Paragon of Pastimes
Chess is reputed to have originated in India prior to the seventh century. Chess, or Chatuanga, later spread to Persia, where it was known as Chatrang, then to Arabia as Shatranji, and finally to Europe in the tenth century. Numerous versions of this game of war and strategy also have been played in China, Korea and Japan. The rules of chess were constantly adapted in Europe until the sixteenth and seventeenth centuries, when there was a move to achieve uniformity. Early literature designed to advise on chess strategies helped characterize the game as a genteel pastime.

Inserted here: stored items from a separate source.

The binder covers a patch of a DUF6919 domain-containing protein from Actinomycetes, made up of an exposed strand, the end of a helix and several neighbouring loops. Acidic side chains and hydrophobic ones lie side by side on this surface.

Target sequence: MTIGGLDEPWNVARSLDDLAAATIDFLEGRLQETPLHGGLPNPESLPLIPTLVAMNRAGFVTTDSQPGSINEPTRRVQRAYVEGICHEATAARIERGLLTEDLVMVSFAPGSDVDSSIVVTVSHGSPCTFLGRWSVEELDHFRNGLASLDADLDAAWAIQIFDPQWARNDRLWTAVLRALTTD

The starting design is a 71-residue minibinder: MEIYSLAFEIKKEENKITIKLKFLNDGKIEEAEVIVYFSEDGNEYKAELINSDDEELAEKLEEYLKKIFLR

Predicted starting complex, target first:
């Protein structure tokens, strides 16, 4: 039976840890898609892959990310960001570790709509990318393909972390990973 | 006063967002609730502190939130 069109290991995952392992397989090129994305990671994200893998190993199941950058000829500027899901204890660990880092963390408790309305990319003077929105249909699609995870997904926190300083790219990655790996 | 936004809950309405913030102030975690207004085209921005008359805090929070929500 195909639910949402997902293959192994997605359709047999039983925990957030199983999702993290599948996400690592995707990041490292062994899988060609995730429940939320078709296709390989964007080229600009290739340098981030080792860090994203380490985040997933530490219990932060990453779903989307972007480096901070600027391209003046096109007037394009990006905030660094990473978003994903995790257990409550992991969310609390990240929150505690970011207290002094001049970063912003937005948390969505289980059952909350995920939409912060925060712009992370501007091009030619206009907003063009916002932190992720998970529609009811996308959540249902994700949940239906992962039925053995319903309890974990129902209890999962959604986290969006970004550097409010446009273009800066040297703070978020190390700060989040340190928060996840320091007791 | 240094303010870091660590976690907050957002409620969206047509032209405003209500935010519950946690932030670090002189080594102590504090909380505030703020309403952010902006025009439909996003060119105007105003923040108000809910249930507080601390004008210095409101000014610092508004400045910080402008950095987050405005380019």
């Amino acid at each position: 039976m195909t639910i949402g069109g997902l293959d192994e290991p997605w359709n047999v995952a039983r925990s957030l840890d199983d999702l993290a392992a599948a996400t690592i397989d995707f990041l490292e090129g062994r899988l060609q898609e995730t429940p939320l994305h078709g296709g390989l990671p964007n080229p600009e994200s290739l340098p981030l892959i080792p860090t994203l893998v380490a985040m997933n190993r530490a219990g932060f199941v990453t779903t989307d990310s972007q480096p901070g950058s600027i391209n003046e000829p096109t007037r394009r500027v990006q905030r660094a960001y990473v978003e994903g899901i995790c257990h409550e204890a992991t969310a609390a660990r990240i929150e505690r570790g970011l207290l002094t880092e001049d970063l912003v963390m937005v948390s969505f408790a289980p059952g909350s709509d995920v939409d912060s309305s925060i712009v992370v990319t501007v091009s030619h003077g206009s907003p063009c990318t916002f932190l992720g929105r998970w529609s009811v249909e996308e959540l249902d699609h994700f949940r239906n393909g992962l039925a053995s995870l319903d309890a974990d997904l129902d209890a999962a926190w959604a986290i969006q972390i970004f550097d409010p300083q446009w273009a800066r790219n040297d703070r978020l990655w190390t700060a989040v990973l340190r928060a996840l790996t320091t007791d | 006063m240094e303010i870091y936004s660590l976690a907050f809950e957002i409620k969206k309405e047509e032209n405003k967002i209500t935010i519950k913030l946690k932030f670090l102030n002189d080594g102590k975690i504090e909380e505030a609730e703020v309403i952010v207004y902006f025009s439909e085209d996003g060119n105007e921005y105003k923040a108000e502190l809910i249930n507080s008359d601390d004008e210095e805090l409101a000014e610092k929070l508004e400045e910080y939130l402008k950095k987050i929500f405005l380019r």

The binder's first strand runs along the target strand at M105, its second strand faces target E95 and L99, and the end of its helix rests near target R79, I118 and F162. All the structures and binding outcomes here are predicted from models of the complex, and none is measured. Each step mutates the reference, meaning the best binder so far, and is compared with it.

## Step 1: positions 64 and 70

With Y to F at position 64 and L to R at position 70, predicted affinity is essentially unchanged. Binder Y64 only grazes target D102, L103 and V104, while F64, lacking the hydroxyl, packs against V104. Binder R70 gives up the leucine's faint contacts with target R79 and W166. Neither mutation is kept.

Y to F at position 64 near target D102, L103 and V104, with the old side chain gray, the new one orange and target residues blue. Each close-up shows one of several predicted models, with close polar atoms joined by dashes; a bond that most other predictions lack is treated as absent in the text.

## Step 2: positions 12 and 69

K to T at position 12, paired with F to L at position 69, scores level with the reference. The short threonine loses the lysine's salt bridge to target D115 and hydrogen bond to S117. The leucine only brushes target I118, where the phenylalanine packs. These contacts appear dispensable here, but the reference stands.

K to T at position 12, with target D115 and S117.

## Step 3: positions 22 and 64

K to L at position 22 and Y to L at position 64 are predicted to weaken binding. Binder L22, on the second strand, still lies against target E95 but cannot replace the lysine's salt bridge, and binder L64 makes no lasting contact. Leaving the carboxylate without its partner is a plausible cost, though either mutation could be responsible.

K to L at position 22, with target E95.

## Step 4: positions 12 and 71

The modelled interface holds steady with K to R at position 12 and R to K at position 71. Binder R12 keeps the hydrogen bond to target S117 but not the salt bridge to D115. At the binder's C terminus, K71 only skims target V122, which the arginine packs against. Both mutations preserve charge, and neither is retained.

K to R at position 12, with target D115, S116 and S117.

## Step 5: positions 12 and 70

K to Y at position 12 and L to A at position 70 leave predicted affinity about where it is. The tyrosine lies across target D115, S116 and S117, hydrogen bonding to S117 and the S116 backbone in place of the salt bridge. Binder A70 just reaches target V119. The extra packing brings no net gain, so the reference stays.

In contemporary international chess tournaments, two of the greatest players are Garry Kasparov and Deep Blue 2, a 32-node IBM RS/6000 SP computer. Kasparov can analyze three positions per second while the latest development of Deep Blue can examine 200,000,000. Although their strategies are entirely distinct, both opponents have won games.

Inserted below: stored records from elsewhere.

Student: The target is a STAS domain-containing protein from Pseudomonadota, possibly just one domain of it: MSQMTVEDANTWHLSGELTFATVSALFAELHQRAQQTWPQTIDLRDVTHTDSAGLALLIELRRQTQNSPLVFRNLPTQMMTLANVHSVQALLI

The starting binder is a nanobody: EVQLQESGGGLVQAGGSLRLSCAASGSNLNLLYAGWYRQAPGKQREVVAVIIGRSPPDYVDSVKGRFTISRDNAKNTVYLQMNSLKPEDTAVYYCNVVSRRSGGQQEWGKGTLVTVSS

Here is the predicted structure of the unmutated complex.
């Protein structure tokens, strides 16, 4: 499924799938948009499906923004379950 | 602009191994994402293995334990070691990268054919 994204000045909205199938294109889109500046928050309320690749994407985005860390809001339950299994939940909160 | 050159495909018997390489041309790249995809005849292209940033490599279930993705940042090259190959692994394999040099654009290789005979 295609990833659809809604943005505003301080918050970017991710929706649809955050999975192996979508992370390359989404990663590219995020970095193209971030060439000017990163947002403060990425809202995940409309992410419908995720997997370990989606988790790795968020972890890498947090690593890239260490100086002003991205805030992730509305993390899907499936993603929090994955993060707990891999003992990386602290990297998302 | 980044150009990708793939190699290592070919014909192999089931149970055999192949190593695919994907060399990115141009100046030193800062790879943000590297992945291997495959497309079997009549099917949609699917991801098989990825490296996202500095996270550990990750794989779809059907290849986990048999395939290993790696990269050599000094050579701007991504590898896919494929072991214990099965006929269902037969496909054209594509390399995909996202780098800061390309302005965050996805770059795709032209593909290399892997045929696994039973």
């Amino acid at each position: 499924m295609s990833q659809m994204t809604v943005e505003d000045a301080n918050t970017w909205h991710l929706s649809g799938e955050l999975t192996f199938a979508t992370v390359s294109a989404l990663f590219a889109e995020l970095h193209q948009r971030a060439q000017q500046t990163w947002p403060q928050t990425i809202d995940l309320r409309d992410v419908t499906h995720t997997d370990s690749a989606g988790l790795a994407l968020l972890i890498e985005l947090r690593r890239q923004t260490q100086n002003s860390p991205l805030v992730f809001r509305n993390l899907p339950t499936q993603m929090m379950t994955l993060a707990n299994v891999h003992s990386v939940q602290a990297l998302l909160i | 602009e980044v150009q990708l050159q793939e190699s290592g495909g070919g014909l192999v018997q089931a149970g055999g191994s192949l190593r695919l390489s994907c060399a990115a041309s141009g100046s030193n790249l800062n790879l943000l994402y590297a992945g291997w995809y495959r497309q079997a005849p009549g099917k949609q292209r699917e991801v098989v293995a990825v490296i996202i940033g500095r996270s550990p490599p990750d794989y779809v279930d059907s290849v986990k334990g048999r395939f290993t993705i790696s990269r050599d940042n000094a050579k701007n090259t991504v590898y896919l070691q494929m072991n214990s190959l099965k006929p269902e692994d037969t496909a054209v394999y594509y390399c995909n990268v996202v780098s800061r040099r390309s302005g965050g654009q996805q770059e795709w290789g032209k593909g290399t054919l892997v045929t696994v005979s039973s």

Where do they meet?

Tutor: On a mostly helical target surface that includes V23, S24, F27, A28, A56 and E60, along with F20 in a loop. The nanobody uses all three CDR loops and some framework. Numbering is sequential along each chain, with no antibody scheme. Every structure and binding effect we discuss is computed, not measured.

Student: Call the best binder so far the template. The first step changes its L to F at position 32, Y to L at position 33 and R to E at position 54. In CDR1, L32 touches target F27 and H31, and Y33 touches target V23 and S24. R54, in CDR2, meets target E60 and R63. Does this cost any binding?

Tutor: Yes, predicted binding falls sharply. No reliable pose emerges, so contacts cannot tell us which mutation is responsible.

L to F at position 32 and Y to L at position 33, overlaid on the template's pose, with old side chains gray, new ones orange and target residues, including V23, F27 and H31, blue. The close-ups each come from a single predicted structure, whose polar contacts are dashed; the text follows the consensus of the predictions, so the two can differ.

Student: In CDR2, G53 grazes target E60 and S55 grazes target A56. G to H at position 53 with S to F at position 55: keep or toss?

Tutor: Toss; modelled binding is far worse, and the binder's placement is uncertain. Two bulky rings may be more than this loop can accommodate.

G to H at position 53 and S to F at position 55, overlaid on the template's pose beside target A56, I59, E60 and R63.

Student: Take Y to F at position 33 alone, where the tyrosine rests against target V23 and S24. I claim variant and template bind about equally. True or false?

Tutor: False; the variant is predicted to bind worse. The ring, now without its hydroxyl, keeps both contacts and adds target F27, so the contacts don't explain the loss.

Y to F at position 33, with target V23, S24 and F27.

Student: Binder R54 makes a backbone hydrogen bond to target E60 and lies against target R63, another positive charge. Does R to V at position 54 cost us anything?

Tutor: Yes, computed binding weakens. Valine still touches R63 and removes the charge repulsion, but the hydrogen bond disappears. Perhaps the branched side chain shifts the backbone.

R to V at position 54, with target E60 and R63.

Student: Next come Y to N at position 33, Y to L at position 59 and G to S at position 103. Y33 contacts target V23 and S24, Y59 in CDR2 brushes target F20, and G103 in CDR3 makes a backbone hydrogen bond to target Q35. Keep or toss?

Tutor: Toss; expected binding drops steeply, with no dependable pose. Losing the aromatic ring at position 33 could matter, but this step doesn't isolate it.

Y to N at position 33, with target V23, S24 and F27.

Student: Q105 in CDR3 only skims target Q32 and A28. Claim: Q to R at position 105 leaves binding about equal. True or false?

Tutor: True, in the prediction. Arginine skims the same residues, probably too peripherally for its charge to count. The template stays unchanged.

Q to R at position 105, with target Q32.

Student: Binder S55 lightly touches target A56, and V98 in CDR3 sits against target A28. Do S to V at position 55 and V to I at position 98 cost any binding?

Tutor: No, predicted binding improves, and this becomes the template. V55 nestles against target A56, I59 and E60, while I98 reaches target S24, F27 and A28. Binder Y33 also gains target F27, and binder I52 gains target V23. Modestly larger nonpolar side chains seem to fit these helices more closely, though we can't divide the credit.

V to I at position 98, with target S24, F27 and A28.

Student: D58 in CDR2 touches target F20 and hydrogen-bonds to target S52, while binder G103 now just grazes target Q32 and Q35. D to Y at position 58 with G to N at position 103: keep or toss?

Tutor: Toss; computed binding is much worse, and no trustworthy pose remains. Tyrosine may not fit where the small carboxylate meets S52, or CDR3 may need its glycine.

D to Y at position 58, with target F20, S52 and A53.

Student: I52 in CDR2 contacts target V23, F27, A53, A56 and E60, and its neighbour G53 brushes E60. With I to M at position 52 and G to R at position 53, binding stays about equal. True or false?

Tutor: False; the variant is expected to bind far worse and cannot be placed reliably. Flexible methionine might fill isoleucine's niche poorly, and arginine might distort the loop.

Greco, Gioachino. The Royall Game of Chesse-play. London: H. Herringman, 1656.
Fiske, D. Willard. Chess Tales and Chess Miscellanies. New York: Longmans, Green, and Co., 1912.
Ours is no bloody battle
With woe and horror fraught
Our joust is of a gentler kind
A measuring of Mind with Mind
A tournament of thought
-- Willard Fiske, "The Conquest of the Field of Chess," published in Chess Monthly, May, 1857.
Willard Fiske, Cornell's first University Librarian, was a scholar and book collector. Fiske was also considered one of world's experts on the subject of chess. In addition to Chess Play, he wrote the influential Chess in Iceland, 1905, and The Book of the First American Chess Congress, 1857, which was regarded as one of the seminal textbooks on the subject.